The mTOR inhibitor rapamycin down-regulates the expression of the ubiquitin ligase subunit Skp2 in breast cancer cells

Ma'anit Shapira¹^,2 , Eli Kakiashvili³ , Tzur Rosenberg² and Dan D Hershko¹^,2^,4

¹Department of Surgery A, Rambam Medical Center, Haifa 31096, Israel

²Technion – Israel Institute of Technology, Haifa 31096, Israel

³Department of Surgery B, Rambam Medical Center, Haifa 31096, Israel

⁴Breast Health Institute, Rambam Medical Center, Haifa 31096, Israel

author email corresponding author email

Breast Cancer Research 2006, 8:R46doi:10.1186/bcr1533


Published:	19 July 2006

Abstract

Introduction

Loss of the cyclin-dependent kinase inhibitor p27 is associated with poor prognosis in breast cancer.
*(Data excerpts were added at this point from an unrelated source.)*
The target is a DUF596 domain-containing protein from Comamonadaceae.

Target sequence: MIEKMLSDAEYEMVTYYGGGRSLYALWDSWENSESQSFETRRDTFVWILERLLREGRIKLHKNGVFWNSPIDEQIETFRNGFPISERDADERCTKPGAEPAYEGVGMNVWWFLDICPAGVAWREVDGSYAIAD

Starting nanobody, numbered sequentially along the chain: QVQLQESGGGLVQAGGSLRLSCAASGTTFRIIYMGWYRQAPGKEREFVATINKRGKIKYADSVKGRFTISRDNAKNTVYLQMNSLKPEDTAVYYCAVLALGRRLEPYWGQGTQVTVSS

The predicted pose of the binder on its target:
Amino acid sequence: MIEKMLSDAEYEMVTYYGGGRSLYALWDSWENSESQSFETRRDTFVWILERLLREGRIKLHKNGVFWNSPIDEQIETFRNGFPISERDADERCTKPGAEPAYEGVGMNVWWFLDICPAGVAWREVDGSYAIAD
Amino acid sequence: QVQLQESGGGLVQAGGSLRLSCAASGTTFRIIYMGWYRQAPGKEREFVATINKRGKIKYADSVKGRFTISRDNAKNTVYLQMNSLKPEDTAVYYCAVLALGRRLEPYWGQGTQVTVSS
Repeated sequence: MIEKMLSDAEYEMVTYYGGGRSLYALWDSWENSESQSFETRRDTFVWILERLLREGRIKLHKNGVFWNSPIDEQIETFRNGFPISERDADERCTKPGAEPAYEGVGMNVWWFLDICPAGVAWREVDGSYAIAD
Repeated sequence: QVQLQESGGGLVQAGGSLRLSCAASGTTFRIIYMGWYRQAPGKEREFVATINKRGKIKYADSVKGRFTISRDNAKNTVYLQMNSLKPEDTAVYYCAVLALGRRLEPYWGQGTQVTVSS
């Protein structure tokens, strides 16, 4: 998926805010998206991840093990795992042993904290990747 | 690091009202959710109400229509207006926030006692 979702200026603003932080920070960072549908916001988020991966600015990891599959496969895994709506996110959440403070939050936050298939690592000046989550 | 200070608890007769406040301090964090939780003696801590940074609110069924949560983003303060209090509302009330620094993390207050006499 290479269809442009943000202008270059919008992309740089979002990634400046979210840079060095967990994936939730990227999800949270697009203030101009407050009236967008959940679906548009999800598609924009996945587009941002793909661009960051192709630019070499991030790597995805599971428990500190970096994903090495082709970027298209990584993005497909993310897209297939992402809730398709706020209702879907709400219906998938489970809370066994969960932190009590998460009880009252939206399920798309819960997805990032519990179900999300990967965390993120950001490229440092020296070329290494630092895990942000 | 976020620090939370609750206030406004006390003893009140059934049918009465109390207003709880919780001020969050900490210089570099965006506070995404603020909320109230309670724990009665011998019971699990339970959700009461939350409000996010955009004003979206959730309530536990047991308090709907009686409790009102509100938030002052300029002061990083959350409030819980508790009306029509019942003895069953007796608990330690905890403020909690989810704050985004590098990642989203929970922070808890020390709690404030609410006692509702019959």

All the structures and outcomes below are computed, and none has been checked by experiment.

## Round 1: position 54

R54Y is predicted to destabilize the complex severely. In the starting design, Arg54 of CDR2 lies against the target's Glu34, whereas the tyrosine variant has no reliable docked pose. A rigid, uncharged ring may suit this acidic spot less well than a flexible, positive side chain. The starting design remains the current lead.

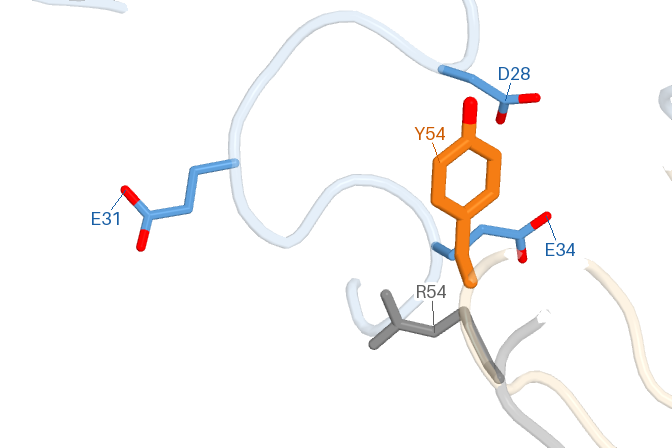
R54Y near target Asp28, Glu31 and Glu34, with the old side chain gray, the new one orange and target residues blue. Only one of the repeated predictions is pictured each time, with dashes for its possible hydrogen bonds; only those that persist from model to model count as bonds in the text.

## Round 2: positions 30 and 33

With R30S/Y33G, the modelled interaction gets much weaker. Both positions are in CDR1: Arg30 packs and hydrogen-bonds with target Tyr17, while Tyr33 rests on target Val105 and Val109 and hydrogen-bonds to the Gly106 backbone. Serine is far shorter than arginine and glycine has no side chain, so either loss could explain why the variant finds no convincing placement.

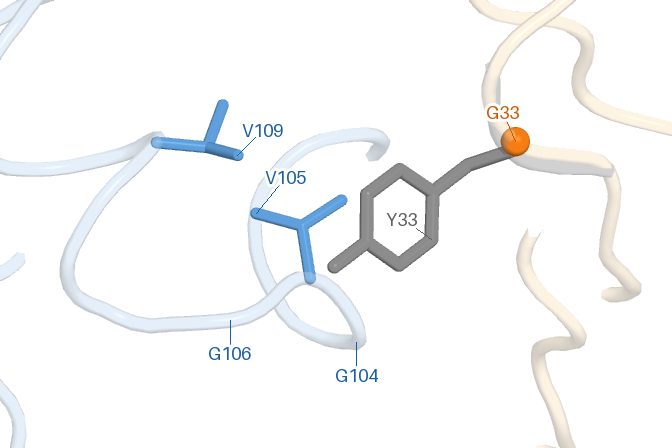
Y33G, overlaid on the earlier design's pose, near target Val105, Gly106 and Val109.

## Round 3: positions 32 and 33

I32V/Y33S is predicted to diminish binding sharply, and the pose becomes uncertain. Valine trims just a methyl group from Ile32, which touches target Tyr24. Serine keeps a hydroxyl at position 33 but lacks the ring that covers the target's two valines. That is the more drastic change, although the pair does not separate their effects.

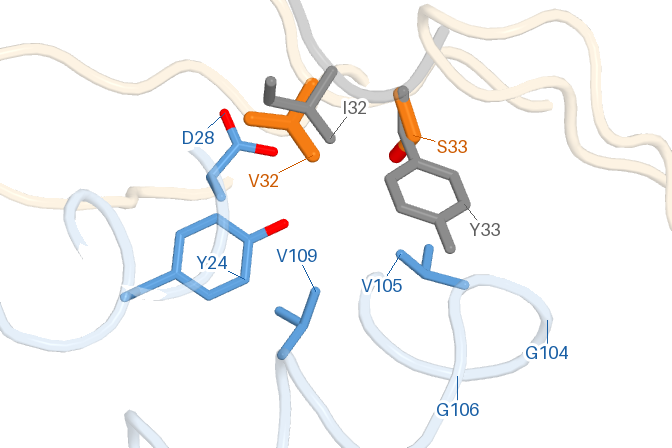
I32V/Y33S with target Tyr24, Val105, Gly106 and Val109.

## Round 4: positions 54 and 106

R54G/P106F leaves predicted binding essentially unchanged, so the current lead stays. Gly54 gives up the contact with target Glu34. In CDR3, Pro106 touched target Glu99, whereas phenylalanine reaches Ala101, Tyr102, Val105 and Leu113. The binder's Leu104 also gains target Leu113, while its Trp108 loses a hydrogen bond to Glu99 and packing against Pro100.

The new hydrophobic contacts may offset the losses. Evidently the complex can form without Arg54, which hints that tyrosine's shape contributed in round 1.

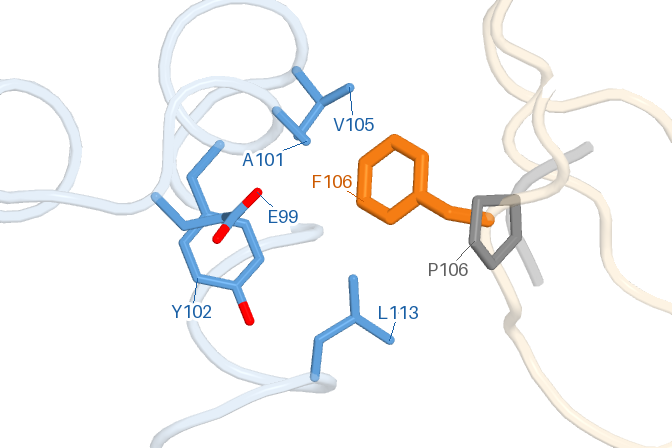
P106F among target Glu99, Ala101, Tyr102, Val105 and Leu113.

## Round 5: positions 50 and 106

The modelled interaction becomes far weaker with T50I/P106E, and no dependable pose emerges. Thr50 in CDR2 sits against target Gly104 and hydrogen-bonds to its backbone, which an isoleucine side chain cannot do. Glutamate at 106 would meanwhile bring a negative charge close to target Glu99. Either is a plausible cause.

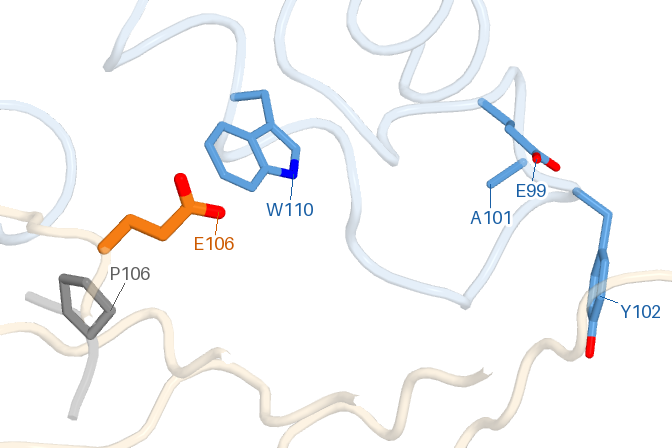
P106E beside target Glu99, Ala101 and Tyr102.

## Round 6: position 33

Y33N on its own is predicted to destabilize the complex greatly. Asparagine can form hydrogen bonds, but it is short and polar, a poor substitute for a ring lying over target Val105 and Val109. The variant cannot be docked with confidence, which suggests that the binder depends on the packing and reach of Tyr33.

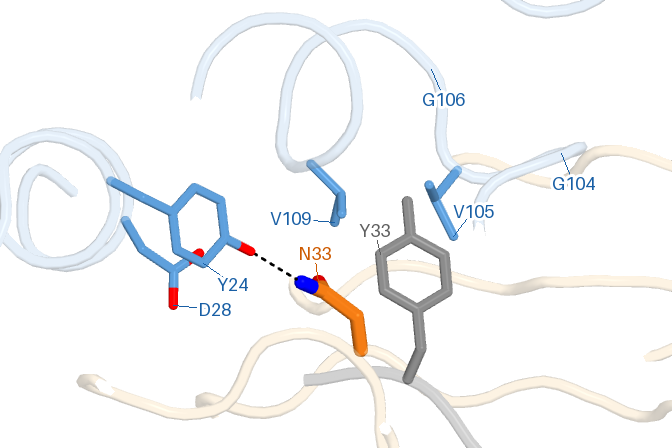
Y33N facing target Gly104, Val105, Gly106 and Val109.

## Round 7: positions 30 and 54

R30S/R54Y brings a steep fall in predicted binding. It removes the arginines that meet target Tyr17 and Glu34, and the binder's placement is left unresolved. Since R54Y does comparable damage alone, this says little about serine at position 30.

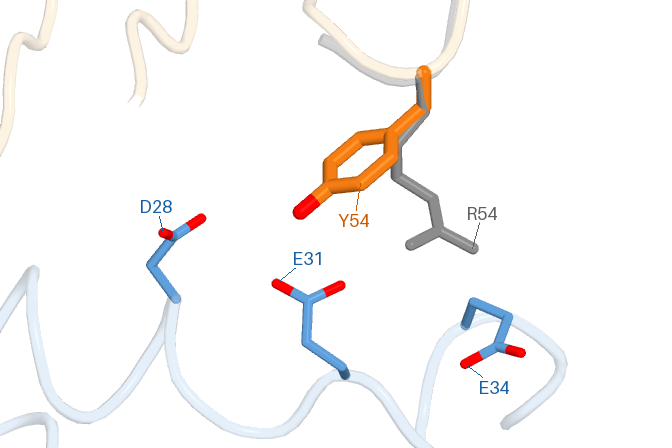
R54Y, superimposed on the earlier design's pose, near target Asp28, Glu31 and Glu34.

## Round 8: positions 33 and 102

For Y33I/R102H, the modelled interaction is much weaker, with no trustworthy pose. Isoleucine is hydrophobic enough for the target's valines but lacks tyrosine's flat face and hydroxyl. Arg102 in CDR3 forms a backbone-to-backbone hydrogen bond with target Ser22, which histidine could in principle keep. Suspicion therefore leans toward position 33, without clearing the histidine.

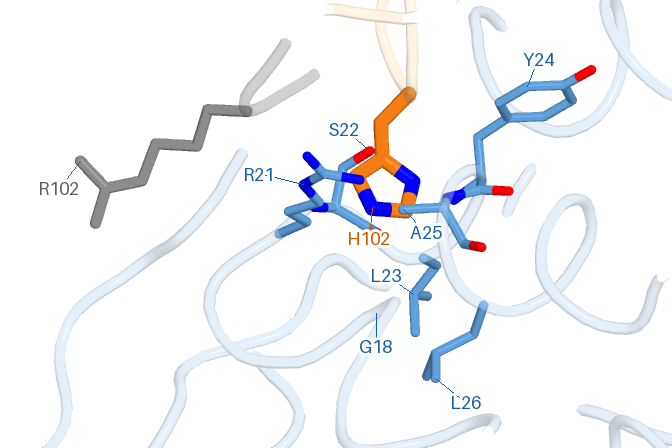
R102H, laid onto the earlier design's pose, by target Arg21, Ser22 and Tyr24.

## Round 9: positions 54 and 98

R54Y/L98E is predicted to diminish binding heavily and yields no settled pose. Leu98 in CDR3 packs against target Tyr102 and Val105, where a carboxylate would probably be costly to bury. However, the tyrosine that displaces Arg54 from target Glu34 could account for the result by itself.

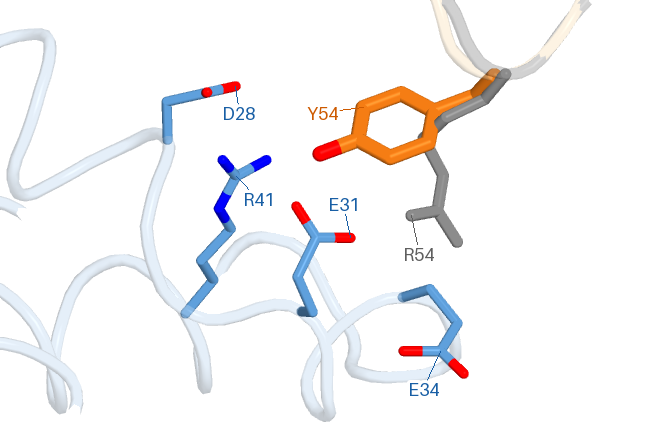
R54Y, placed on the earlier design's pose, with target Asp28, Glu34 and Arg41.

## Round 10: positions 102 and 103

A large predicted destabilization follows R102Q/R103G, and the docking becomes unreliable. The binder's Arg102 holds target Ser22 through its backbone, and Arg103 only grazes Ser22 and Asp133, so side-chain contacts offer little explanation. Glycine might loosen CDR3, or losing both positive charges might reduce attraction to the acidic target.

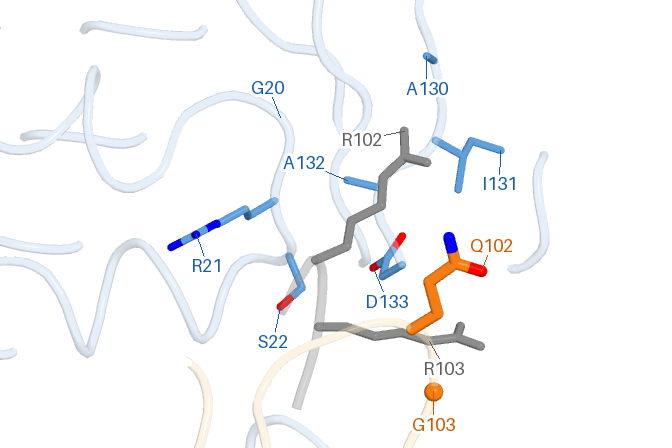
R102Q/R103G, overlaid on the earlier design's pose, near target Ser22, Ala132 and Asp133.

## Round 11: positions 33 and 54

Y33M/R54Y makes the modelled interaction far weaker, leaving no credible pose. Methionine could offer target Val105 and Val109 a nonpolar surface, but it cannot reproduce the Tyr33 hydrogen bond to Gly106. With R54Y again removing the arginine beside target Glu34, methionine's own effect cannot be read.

The decrease in p27 levels is mainly the result of enhanced proteasome-dependent degradation mediated by its specific ubiquitin ligase subunit S phase kinase protein 2 (Skp2). The mammalian target of rapamycin (mTOR) is a downstream mediator in the phosphoinositol 3' kinase (PI3K)/Akt pathway that down-regulates p27 levels in breast cancer. Rapamycin was found to stabilize p27 levels in breast cancer, but whether this effect is mediated through changes in Skp2 expression is unknown.

Methods

The expression of Skp2 mRNA and protein levels were examined in rapamycin-treated breast cancer cell lines. The effect of rapamycin on the degradation rate of Skp2 expression was examined in cycloheximide-treated cells and in relationship to the anaphase promoting complex/Cdh1 (APC\C) inhibitor Emi1.

Results

Rapamycin significantly decreased Skp2 mRNA and protein levels in a dose and time-dependent fashion, depending on the sensitivity of the cell line to rapamycin. The decrease in Skp2 levels in the different cell lines was followed by cell growth arrest at G1. In addition, rapamycin enhanced the degradation rate of Skp2 and down-regulated the expression of the APC\C inhibitor Emi1.

Conclusion

These results suggest that Skp2, an important oncogene in the development and progression of breast cancer, may be a novel target for rapamycin treatment.